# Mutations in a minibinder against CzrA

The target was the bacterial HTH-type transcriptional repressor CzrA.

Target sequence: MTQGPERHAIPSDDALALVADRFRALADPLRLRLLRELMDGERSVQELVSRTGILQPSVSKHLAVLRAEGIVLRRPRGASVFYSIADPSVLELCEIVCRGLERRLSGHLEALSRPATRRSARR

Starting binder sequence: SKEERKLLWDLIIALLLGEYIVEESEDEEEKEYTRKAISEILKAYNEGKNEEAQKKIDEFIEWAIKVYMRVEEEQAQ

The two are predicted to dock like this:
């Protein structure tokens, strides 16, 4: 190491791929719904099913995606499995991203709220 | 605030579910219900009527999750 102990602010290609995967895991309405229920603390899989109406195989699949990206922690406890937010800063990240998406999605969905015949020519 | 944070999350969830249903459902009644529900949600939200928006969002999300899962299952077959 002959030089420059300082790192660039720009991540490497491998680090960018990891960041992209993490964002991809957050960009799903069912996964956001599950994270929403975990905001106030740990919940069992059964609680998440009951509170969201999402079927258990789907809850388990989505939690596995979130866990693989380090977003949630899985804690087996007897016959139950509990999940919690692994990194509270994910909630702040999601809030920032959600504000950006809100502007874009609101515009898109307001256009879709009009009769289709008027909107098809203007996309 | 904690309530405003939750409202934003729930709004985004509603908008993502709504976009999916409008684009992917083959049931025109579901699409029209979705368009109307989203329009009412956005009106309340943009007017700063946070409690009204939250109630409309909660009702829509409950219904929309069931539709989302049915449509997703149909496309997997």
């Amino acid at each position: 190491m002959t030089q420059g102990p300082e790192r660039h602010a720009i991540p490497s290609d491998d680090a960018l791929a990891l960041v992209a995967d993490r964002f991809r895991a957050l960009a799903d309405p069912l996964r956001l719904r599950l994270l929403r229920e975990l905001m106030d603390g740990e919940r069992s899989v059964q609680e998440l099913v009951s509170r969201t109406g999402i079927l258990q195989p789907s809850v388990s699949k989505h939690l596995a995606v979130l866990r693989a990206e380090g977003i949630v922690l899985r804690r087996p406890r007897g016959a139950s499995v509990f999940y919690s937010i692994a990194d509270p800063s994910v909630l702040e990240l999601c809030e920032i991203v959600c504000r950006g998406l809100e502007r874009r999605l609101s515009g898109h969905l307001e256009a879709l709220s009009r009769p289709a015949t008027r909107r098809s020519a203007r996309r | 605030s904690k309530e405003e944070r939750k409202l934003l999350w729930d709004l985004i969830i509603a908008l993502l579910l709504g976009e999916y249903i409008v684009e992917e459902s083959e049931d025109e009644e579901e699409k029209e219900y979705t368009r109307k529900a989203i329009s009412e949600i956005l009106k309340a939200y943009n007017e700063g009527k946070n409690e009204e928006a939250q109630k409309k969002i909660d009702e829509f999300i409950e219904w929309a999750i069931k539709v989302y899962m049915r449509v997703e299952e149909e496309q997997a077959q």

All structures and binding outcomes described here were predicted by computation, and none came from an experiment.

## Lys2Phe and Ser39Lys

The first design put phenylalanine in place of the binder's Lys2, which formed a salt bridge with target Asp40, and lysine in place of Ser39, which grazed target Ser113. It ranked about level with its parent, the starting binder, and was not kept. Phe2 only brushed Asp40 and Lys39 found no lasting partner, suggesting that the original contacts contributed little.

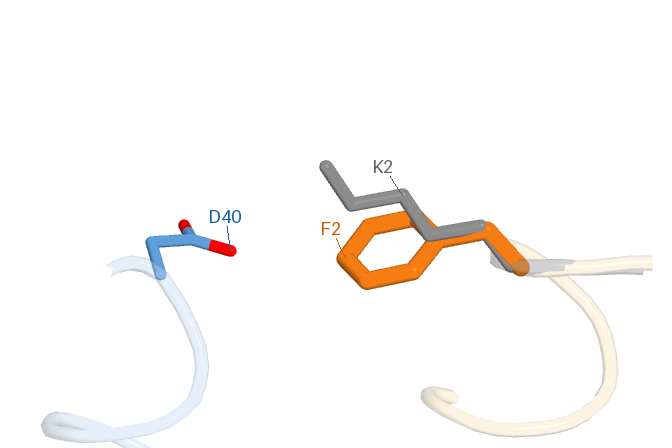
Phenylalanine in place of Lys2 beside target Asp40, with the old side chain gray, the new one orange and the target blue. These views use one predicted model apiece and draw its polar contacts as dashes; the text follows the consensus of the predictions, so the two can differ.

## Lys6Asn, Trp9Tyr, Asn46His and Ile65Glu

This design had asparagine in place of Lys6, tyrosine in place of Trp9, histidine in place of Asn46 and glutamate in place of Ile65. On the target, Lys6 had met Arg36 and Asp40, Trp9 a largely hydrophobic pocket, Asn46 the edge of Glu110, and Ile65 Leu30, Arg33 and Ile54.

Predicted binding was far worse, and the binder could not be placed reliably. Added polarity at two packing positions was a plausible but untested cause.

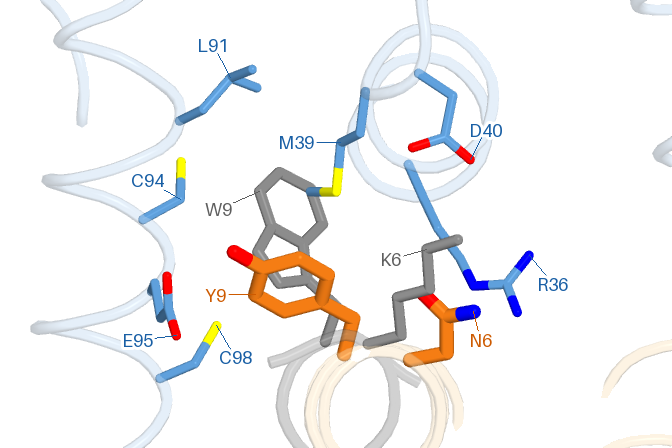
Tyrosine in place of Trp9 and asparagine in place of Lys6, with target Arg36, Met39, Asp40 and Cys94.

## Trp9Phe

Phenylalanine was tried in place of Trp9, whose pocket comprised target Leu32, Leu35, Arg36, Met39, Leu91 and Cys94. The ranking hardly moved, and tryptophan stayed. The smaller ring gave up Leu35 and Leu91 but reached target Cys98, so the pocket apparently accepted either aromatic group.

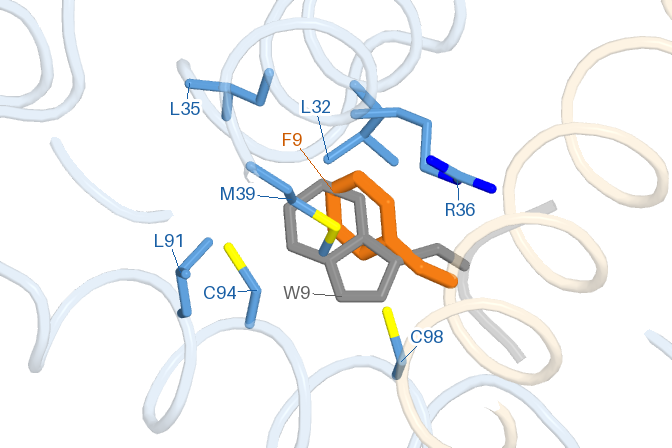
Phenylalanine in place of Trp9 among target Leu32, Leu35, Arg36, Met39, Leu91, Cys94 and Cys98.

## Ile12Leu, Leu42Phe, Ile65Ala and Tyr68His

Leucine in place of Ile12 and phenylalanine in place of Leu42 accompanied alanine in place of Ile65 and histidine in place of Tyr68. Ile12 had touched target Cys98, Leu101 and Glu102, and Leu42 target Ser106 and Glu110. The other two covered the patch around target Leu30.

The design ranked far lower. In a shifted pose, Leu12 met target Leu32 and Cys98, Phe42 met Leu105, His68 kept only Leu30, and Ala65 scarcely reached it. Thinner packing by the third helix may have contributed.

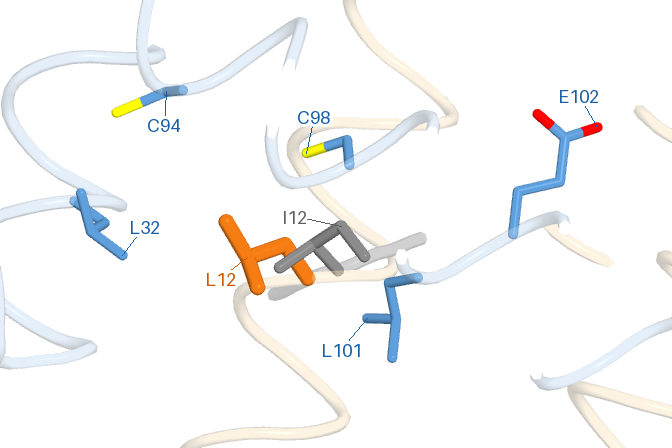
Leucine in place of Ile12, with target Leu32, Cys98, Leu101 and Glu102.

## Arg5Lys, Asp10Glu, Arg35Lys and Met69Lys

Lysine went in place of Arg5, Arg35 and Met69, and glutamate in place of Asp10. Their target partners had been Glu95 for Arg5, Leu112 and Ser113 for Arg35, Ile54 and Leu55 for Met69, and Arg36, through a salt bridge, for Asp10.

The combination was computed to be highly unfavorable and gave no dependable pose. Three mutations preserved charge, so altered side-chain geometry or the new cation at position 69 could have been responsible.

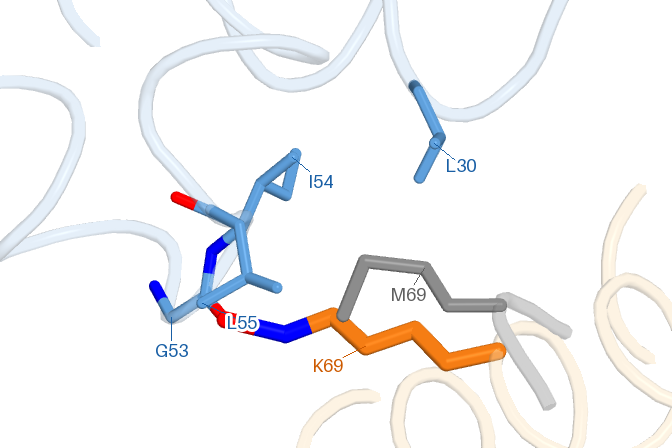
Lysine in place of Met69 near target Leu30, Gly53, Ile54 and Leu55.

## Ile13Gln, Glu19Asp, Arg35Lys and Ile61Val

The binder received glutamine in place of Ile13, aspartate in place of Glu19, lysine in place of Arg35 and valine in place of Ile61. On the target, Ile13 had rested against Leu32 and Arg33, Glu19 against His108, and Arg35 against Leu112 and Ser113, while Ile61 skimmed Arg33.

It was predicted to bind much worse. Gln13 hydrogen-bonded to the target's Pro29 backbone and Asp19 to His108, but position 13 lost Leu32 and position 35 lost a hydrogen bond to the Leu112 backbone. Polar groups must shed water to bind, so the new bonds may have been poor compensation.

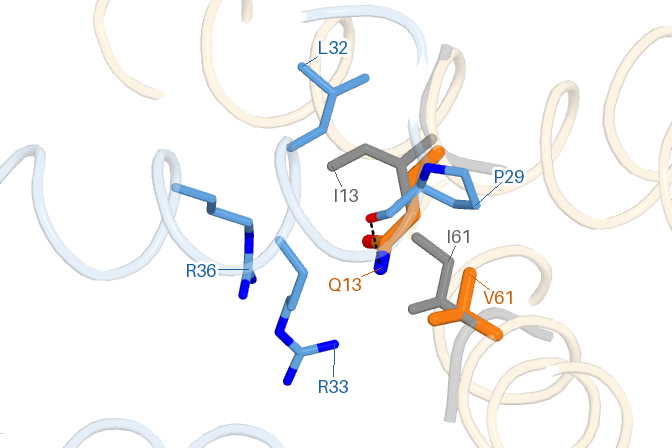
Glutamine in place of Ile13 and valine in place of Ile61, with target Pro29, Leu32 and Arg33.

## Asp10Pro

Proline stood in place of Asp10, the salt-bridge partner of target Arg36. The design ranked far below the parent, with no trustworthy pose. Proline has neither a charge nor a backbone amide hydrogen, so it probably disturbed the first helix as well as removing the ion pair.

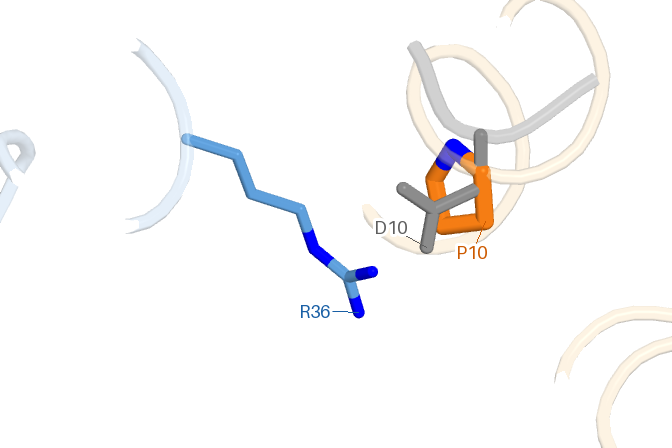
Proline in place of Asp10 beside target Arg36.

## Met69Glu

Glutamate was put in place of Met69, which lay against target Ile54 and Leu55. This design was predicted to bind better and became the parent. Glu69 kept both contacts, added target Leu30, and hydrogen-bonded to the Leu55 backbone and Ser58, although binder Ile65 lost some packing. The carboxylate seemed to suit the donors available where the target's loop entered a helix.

■ ■ ■

Repeat the entries exactly, without pictures.

# Mutations in a minibinder against CzrA

The target was the bacterial HTH-type transcriptional repressor CzrA.

Target sequence: MTQGPERHAIPSDDALALVADRFRALADPLRLRLLRELMDGERSVQELVSRTGILQPSVSKHLAVLRAEGIVLRRPRGASVFYSIADPSVLELCEIVCRGLERRLSGHLEALSRPATRRSARR

Starting binder sequence: SKEERKLLWDLIIALLLGEYIVEESEDEEEKEYTRKAISEILKAYNEGKNEEAQKKIDEFIEWAIKVYMRVEEEQAQ

The two are predicted to dock like this:
């Protein structure tokens, strides 16, 4: 190491791929719904099913995606499995991203709220 | 605030579910219900009527999750 102990602010290609995967895991309405229920603390899989109406195989699949990206922690406890937010800063990240998406999605969905015949020519 | 944070999350969830249903459902009644529900949600939200928006969002999300899962299952077959 002959030089420059300082790192660039720009991540490497491998680090960018990891960041992209993490964002991809957050960009799903069912996964956001599950994270929403975990905001106030740990919940069992059964609680998440009951509170969201999402079927258990789907809850388990989505939690596995979130866990693989380090977003949630899985804690087996007897016959139950509990999940919690692994990194509270994910909630702040999601809030920032959600504000950006809100502007874009609101515009898109307001256009879709009009009769289709008027909107098809203007996309 | 904690309530405003939750409202934003729930709004985004509603908008993502709504976009999916409008684009992917083959049931025109579901699409029209979705368009109307989203329009009412956005009106309340943009007017700063946070409690009204939250109630409309909660009702829509409950219904929309069931539709989302049915449509997703149909496309997997």
């Amino acid at each position: 190491m002959t030089q420059g102990p300082e790192r660039h602010a720009i991540p490497s290609d491998d680090a960018l791929a990891l960041v992209a995967d993490r964002f991809r895991a957050l960009a799903d309405p069912l996964r956001l719904r599950l994270l929403r229920e975990l905001m106030d603390g740990e919940r069992s899989v059964q609680e998440l099913v009951s509170r969201t109406g999402i079927l258990q195989p789907s809850v388990s699949k989505h939690l596995a995606v979130l866990r693989a990206e380090g977003i949630v922690l899985r804690r087996p406890r007897g016959a139950s499995v509990f999940y919690s937010i692994a990194d509270p800063s994910v909630l702040e990240l999601c809030e920032i991203v959600c504000r950006g998406l809100e502007r874009r999605l609101s515009g898109h969905l307001e256009a879709l709220s009009r009769p289709a015949t008027r909107r098809s020519a203007r996309r | 605030s904690k309530e405003e944070r939750k409202l934003l999350w729930d709004l985004i969830i509603a908008l993502l579910l709504g976009e999916y249903i409008v684009e992917e459902s083959e049931d025109e009644e579901e699409k029209e219900y979705t368009r109307k529900a989203i329009s009412e949600i956005l009106k309340a939200y943009n007017e700063g009527k946070n409690e009204e928006a939250q109630k409309k969002i909660d009702e829509f999300i409950e219904w929309a999750i069931k539709v989302y899962m049915r449509v997703e299952e149909e496309q997997a077959q």

All structures and binding outcomes described here were predicted by computation, and none came from an experiment.

## Lys2Phe and Ser39Lys

The first design put phenylalanine in place of the binder's Lys2, which formed a salt bridge with target Asp40, and lysine in place of Ser39, which grazed target Ser113. It ranked about level with its parent, the starting binder, and was not kept. Phe2 only brushed Asp40 and Lys39 found no lasting partner, suggesting that the original contacts contributed little.

Phenylalanine in place of Lys2 beside target Asp40, with the old side chain gray, the new one orange and the target blue. These views use one predicted model apiece and draw its polar contacts as dashes; the text follows the consensus of the predictions, so the two can differ.

## Lys6Asn, Trp9Tyr, Asn46His and Ile65Glu

This design had asparagine in place of Lys6, tyrosine in place of Trp9, histidine in place of Asn46 and glutamate in place of Ile65. On the target, Lys6 had met Arg36 and Asp40, Trp9 a largely hydrophobic pocket, Asn46 the edge of Glu110, and Ile65 Leu30, Arg33 and Ile54.

Predicted binding was far worse, and the binder could not be placed reliably. Added polarity at two packing positions was a plausible but untested cause.

Tyrosine in place of Trp9 and asparagine in place of Lys6, with target Arg36, Met39, Asp40 and Cys94.

## Trp9Phe

Phenylalanine was tried in place of Trp9, whose pocket comprised target Leu32, Leu35, Arg36, Met39, Leu91 and Cys94. The ranking hardly moved, and tryptophan stayed. The smaller ring gave up Leu35 and Leu91 but reached target Cys98, so the pocket apparently accepted either aromatic group.

Phenylalanine in place of Trp9 among target Leu32, Leu35, Arg36, Met39, Leu91, Cys94 and Cys98.

## Ile12Leu, Leu42Phe, Ile65Ala and Tyr68His

Leucine in place of Ile12 and phenylalanine in place of Leu42 accompanied alanine in place of Ile65 and histidine in place of Tyr68. Ile12 had touched target Cys98, Leu101 and Glu102, and Leu42 target Ser106 and Glu110. The other two covered the patch around target Leu30.

The design ranked far lower. In a shifted pose, Leu12 met target Leu32 and Cys98, Phe42 met Leu105, His68 kept only Leu30, and Ala65 scarcely reached it. Thinner packing by the third helix may have contributed.

Leucine in place of Ile12, with target Leu32, Cys98, Leu101 and Glu102.

## Arg5Lys, Asp10Glu, Arg35Lys and Met69Lys

Lysine went in place of Arg5, Arg35 and Met69, and glutamate in place of Asp10. Their target partners had been Glu95 for Arg5, Leu112 and Ser113 for Arg35, Ile54 and Leu55 for Met69, and Arg36, through a salt bridge, for Asp10.

The combination was computed to be highly unfavorable and gave no dependable pose. Three mutations preserved charge, so altered side-chain geometry or the new cation at position 69 could have been responsible.

Lysine in place of Met69 near target Leu30, Gly53, Ile54 and Leu55.

## Ile13Gln, Glu19Asp, Arg35Lys and Ile61Val

The binder received glutamine in place of Ile13, aspartate in place of Glu19, lysine in place of Arg35 and valine in place of Ile61. On the target, Ile13 had rested against Leu32 and Arg33, Glu19 against His108, and Arg35 against Leu112 and Ser113, while Ile61 skimmed Arg33.

It was predicted to bind much worse. Gln13 hydrogen-bonded to the target's Pro29 backbone and Asp19 to His108, but position 13 lost Leu32 and position 35 lost a hydrogen bond to the Leu112 backbone. Polar groups must shed water to bind, so the new bonds may have been poor compensation.

Glutamine in place of Ile13 and valine in place of Ile61, with target Pro29, Leu32 and Arg33.

## Asp10Pro

Proline stood in place of Asp10, the salt-bridge partner of target Arg36. The design ranked far below the parent, with no trustworthy pose. Proline has neither a charge nor a backbone amide hydrogen, so it probably disturbed the first helix as well as removing the ion pair.

Proline in place of Asp10 beside target Arg36.

## Met69Glu

Glutamate was put in place of Met69, which lay against target Ile54 and Leu55. This design was predicted to bind better and became the parent. Glu69 kept both contacts, added target Leu30, and hydrogen-bonded to the Leu55 backbone and Ser58, although binder Ile65 lost some packing. The carboxylate seemed to suit the donors available where the target's loop entered a helix.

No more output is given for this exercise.